On the contrary, others can activate the device but generate unexploitable images (like when the animal is too near and the image only shows a big shot of a single part of its body). Secondly, animals using a larger area than the one that is covered by the cameras can even avoid passing in front of the traps.
The probability of detection and capture can be affected by several factors that are produced at two scales. This includes not only the detection zone of the camera trap, its sensitivity, the way it’s placed (height, distances, angles, etc.), but also habitat characteristics, the presence or absence of a bait or a repulsive element, the ambient temperature, the animals temperature, the timing and the duration of the sampling (not having leaved the trap long enough), the animal’s density (the rarer it is, the fewer chance we have to observe it) and its behavior. This complexity implies taking into account, carefully, the relationship between the detection systems and the underlying ecological processes.
These potential sampling problems are common and each project that involves camera traps needs to face these sampling errors, where the present animals in the area are not detected.

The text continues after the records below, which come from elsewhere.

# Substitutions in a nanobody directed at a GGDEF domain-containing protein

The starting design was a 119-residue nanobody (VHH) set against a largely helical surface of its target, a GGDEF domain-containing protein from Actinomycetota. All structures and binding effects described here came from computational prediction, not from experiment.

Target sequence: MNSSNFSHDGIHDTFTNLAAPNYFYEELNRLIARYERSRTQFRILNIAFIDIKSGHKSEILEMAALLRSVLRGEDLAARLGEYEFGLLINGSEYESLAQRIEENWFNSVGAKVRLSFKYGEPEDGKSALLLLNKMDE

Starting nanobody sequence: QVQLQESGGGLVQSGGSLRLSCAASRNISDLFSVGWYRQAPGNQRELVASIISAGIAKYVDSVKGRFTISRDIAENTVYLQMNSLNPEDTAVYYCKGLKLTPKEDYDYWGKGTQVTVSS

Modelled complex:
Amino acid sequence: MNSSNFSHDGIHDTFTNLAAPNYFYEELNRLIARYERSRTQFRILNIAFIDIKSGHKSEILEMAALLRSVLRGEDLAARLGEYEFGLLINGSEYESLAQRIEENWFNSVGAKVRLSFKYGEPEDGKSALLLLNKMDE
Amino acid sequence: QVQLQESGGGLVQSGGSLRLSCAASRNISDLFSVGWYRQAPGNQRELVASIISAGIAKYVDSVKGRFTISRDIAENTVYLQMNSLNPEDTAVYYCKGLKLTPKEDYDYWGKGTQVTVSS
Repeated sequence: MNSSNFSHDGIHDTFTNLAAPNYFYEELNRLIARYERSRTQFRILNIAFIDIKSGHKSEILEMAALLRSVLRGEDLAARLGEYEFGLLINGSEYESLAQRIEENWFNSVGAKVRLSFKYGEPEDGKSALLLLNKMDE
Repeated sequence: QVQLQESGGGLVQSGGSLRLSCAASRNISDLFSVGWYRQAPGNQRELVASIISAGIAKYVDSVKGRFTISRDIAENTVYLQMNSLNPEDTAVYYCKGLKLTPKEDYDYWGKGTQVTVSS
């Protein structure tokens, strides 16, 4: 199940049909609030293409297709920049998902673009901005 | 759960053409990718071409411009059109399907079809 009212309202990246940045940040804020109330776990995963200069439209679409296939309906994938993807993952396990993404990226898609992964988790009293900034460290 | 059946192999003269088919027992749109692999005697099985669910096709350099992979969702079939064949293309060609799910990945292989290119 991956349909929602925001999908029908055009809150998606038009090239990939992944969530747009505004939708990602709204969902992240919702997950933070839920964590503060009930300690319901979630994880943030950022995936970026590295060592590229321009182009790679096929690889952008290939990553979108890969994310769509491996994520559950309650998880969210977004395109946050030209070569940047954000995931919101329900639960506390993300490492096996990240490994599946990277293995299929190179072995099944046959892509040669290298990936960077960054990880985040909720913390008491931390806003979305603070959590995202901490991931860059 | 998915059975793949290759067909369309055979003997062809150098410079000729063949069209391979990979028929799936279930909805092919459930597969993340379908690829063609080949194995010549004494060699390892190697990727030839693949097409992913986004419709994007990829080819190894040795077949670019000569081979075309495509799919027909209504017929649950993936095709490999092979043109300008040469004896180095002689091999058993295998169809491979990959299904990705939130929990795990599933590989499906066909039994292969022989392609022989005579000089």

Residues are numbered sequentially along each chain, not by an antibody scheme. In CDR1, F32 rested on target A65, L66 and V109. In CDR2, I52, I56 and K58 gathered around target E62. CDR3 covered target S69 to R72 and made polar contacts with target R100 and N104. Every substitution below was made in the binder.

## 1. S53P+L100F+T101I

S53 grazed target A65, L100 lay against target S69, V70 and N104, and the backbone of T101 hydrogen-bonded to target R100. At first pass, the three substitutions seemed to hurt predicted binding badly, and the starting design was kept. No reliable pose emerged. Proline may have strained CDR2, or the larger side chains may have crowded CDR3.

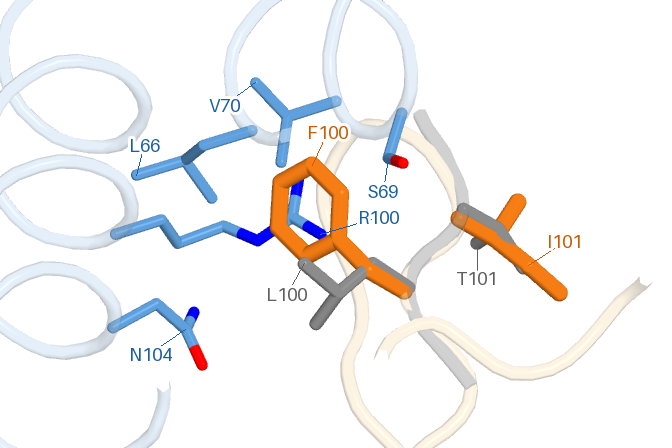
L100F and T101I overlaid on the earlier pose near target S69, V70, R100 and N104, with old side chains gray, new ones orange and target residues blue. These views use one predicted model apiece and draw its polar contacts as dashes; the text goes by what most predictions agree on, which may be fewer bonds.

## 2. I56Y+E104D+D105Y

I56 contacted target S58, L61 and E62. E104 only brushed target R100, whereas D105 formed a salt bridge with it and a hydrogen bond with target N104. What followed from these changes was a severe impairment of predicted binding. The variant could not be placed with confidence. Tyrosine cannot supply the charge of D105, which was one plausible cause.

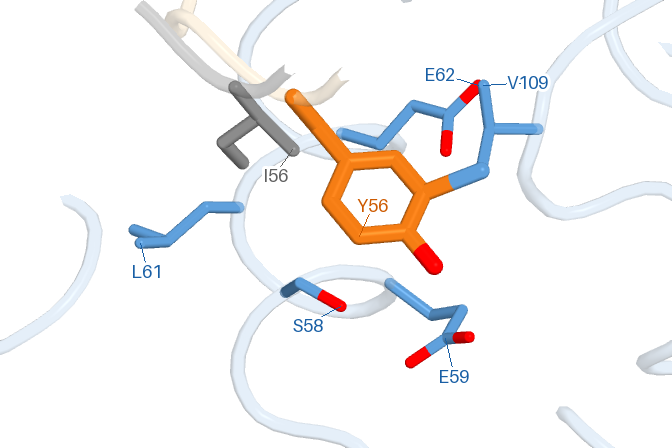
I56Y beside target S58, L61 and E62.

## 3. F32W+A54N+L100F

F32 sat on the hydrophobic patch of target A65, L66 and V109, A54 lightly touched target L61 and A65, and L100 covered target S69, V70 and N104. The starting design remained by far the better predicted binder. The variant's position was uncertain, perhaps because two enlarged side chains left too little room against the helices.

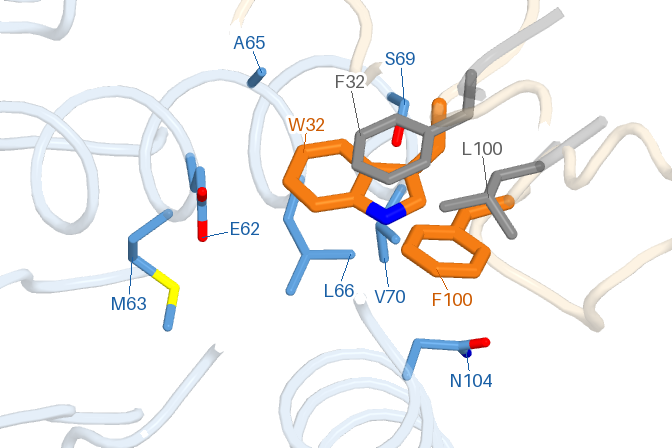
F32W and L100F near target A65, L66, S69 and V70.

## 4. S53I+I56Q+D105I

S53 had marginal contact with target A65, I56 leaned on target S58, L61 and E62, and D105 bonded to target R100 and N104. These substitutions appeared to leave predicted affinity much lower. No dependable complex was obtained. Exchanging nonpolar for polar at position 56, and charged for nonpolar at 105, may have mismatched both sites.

We have to take special attention to the spatial variability of the distribution of the targeted animals, in order to avoid putting the traps in the wrong place. Usually it is impossible to completely cover the area with photo traps. So, we have to resign ourselves to putting them in several particular places, chosen as representative samples that allow to make inferences about the sectors where no traps were placed. In principle, the problem of spatial variability can be treated by defining a target population as a sampling unit (or inference unit) and by spreading the traps following a design based in probability (random sampling for example).

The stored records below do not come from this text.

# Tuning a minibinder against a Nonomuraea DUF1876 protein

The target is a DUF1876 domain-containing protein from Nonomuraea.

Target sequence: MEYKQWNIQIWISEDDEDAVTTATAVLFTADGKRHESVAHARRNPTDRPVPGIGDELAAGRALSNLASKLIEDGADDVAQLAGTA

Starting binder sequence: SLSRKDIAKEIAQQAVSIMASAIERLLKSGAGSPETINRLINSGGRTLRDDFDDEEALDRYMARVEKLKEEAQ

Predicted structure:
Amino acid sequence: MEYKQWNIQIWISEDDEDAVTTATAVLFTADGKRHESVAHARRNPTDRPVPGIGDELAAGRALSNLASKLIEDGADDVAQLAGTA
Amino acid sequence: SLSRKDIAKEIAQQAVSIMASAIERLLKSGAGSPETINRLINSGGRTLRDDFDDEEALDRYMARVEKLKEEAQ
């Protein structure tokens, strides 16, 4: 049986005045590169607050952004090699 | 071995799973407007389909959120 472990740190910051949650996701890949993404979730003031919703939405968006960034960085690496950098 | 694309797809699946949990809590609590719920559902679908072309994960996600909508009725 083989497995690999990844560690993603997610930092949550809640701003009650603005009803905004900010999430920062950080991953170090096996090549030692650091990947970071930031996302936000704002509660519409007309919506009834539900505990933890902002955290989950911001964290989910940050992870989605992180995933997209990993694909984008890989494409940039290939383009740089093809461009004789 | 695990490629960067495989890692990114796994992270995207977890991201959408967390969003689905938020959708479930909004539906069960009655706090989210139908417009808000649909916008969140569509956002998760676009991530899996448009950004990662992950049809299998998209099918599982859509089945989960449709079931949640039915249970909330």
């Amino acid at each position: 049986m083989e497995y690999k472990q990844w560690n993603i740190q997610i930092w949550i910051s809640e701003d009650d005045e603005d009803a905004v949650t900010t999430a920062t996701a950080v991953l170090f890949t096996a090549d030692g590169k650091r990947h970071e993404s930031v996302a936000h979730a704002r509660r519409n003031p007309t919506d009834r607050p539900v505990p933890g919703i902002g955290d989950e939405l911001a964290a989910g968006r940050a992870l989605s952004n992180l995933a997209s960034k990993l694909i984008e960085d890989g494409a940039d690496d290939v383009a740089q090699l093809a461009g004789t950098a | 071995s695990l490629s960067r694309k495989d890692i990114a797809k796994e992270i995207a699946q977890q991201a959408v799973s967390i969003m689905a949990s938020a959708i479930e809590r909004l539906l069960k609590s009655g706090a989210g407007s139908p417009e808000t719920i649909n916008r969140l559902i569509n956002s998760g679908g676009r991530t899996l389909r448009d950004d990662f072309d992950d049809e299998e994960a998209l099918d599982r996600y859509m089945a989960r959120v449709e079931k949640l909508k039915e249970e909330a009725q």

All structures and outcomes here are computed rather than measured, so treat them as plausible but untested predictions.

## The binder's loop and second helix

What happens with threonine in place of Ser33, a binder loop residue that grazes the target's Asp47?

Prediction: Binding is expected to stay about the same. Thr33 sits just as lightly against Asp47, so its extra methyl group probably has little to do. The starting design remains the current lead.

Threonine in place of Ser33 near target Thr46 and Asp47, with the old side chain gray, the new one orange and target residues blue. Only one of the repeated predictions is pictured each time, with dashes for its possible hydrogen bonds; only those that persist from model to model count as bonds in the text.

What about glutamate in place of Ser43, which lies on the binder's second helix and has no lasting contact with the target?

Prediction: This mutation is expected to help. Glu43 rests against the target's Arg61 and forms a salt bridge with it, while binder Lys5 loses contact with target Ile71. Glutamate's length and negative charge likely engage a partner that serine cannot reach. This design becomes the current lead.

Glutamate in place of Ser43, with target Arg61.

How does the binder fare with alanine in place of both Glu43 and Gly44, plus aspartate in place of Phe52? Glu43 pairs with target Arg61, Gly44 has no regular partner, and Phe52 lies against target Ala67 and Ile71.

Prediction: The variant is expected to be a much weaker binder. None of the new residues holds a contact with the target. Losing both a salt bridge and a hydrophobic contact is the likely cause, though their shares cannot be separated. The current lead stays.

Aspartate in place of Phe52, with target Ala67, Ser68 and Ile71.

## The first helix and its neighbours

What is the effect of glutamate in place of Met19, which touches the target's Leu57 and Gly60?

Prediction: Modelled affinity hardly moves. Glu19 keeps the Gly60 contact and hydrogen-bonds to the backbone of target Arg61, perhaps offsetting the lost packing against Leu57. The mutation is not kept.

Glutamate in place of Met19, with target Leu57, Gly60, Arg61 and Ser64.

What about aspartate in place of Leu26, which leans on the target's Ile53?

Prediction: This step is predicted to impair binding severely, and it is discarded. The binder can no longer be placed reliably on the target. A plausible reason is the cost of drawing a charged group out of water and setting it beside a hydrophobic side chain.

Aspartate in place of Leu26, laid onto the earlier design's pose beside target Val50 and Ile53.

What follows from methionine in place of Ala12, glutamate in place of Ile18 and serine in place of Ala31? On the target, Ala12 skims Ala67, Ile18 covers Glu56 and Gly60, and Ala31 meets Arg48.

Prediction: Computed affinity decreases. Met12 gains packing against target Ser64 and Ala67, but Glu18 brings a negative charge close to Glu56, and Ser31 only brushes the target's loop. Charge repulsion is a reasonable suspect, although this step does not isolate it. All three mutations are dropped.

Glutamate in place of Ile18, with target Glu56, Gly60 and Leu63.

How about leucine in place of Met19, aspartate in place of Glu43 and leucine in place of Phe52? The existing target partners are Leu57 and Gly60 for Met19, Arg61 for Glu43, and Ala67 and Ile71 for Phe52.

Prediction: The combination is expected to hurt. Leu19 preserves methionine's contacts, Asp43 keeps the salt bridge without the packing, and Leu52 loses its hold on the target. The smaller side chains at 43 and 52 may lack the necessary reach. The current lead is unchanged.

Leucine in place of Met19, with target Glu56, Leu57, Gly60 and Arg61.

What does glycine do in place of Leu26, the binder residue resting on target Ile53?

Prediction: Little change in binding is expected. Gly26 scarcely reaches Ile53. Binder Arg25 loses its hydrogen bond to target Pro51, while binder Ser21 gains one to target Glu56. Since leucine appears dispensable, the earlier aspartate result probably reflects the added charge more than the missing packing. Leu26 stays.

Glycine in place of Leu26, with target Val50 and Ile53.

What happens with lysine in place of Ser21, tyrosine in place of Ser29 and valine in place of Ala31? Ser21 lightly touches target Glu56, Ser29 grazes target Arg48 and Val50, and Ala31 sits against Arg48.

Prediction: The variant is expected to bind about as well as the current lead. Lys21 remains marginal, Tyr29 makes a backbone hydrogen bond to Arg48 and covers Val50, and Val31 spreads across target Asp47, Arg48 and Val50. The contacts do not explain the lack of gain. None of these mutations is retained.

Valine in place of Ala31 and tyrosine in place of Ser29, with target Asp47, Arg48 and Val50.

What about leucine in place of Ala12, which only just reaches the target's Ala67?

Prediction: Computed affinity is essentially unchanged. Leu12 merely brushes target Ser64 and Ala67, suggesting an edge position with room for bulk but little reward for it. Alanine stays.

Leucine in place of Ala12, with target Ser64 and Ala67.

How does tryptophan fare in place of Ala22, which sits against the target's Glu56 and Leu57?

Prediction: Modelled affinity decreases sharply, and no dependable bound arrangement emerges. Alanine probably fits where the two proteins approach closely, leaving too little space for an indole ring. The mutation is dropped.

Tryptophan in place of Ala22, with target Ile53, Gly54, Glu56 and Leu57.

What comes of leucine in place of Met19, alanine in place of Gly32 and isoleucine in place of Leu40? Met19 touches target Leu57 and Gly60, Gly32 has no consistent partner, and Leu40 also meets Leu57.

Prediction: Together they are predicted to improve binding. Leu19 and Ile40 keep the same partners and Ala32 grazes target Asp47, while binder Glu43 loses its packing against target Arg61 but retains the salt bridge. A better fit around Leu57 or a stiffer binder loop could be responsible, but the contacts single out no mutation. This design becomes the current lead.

Target population and associated sampling units differ according to the objective (abundance amount? distribution amount?). In short, the method to obtain data and images through camera trapping must be related to our objectives. For example, specialists that use photo traps to obtain density estimations by CMR frequently choose to put their devices in places that maximize the detection probability (routes, tracks…). However, this is not convenient when the aim is to take an interest in the occupation or richness of a species in a place. This method of obtaining data and the logic of placing the traps drive specialists to consider every single detail. Things such as the use of lure or the placement of the cameras can have important consequences to the relevance of the analysis.
Finally, we do not have to forget to consider the detection area of the camera trap before we place it in order to reduce the risk of error and failure. This allows to limit the problem of imperfect detection. And it is the same for all controllable aspects during the placement, such as the height, the distance regarding the target, the anchoring, the extirpation of vegetation and others… We should make sure that the target animal pass by the area where the camera traps have been placed, and that it goes through their detection zones and generate acceptable images, where the animals appears completely without any undesirable shots. Ecological knowledge and knowing the characteristics of the device are really useful.
The use of photo traps in ecology is still something new and its whole potential has not been achieved. But in any case, from now on you are ready to tackle the issue and try this device!